Die Frage, weshalb es trotz aller Millionen keinerlei Nachhaltigkeit im Profifußball zu geben scheint, wie die Strukturen und Vereine in Zukunft robuster und krisensicherer gemacht werden können, wurde zumindest öffentlich noch von keinem Funktionär gestellt. Das einzig kommunizierte Ziel ist ein möglichst schnelles ,,Weiter so!‘‘, das jedoch lediglich einer überschaubaren Zahl an Beteiligten weiterhin überragende Einkünfte garantiert. Das Gerede von zigtausenden Jobs halten wir schlicht in den meisten Fällen für einen Vorwand, weiterhin exorbitante Millioneneinkünfte für wenige extreme Profiteure zu sichern. Dies zeigt sich auch in der absoluten Untätigkeit des DFB, im Hinblick auf den Fußball unterhalb der 2. Bundesliga.

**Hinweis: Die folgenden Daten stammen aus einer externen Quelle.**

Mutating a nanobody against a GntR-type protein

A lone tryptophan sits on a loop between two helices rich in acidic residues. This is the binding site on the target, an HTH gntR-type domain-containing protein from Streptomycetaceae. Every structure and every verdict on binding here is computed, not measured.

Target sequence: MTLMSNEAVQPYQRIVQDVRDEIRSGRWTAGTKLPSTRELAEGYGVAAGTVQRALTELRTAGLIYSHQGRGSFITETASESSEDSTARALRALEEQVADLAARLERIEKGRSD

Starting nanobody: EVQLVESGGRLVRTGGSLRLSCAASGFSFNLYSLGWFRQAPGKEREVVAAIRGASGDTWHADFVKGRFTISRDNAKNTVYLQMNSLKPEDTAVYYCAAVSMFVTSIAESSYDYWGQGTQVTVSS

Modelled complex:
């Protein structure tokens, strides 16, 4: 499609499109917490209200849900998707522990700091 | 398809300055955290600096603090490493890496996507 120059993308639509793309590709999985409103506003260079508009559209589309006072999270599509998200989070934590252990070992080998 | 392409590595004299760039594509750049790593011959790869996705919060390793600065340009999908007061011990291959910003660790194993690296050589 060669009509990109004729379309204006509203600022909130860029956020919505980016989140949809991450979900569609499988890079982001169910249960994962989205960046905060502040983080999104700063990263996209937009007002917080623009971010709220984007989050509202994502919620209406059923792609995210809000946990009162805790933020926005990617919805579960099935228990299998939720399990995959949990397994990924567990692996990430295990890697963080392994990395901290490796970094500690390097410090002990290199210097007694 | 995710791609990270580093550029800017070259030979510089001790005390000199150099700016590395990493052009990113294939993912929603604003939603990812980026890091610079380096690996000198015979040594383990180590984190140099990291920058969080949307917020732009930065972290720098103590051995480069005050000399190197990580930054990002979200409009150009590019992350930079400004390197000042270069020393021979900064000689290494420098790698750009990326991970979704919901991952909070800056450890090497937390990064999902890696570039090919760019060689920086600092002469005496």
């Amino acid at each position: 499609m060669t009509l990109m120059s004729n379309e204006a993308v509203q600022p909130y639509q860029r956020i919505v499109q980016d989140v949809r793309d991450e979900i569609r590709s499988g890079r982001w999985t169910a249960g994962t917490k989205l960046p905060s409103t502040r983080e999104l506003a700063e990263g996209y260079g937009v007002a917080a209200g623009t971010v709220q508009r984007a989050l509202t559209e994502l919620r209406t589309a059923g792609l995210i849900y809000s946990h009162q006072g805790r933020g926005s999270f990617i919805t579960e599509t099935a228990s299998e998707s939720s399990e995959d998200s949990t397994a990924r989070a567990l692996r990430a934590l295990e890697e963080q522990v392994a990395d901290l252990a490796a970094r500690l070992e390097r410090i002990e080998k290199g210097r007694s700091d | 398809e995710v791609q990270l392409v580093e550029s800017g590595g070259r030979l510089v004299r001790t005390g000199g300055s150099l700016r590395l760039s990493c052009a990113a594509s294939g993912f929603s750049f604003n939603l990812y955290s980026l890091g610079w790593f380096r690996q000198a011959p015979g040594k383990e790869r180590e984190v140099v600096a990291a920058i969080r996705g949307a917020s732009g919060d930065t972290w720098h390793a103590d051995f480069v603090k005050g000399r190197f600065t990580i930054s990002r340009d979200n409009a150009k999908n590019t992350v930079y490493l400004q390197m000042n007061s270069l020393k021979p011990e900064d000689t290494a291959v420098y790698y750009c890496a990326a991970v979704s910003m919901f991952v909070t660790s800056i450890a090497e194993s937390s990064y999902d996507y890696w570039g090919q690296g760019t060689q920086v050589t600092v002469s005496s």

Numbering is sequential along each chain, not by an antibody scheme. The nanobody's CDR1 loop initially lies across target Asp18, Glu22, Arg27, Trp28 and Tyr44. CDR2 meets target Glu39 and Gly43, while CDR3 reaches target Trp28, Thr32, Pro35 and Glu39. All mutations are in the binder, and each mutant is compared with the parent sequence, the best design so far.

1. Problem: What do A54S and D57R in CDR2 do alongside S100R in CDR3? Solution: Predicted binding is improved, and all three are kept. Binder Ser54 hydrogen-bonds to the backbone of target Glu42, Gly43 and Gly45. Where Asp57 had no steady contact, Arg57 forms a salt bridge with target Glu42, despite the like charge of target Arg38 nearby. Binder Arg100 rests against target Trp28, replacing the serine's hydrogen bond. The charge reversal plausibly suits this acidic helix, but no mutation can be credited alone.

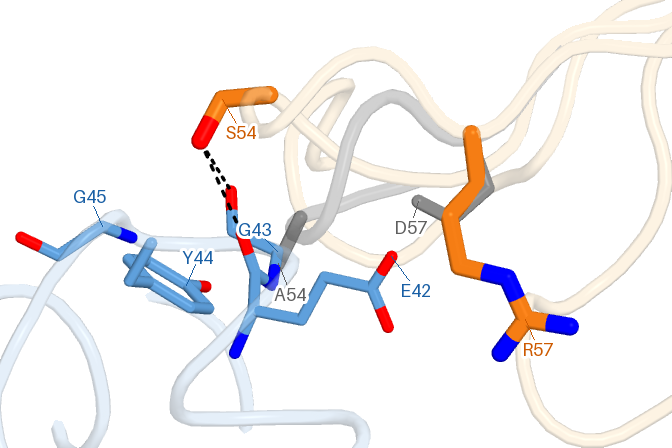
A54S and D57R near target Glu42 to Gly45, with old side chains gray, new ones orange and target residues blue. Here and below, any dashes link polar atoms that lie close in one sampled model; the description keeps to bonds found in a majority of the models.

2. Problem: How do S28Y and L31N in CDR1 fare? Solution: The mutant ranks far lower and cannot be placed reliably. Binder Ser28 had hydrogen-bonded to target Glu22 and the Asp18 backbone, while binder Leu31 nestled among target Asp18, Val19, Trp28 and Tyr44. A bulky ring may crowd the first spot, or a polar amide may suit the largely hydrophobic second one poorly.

Dass Geisterspiele hier viel stärkere Folgen hätten, als in den Ligen der DFL, wird ausgeblendet. Hauptsache das „Premiumprodukt“ kann weiterexistieren. Hier wird der DFB seiner Rolle nicht nur nicht gerecht, er zeigt auch wiederholt, wessen Interessen er vertritt.

Seit Jahren fordern Fans Reformen für eine gerechtere Verteilung der TV-Einnahmen und kritisieren die mangelnde Solidarität zwischen großen und kleinen Vereinen. Wir weisen auf Finanzexzesse, mangelnde Rücklagenbildung und die teils erpresserische Rolle von Spielerberatern hin. Die Gefahr der Abhängigkeit von einzelnen großen Geldgebern haben wir anhand von Beispielen wie 1860 München, Carl Zeiss Jena und anderen immer wieder aufgezeigt.

Spätestens jetzt ist es aller höchste Zeit, dass sich Fußballfunktionäre ernsthaft mit diesen Punkten auseinandersetzen. Die jetzige Herausforderung ist auch eine Chance: Die Verbände sollten diese Krise als solche begreifen und die Strukturen des modernen Fußballs grundlegend verändern. Es ist höchste Zeit!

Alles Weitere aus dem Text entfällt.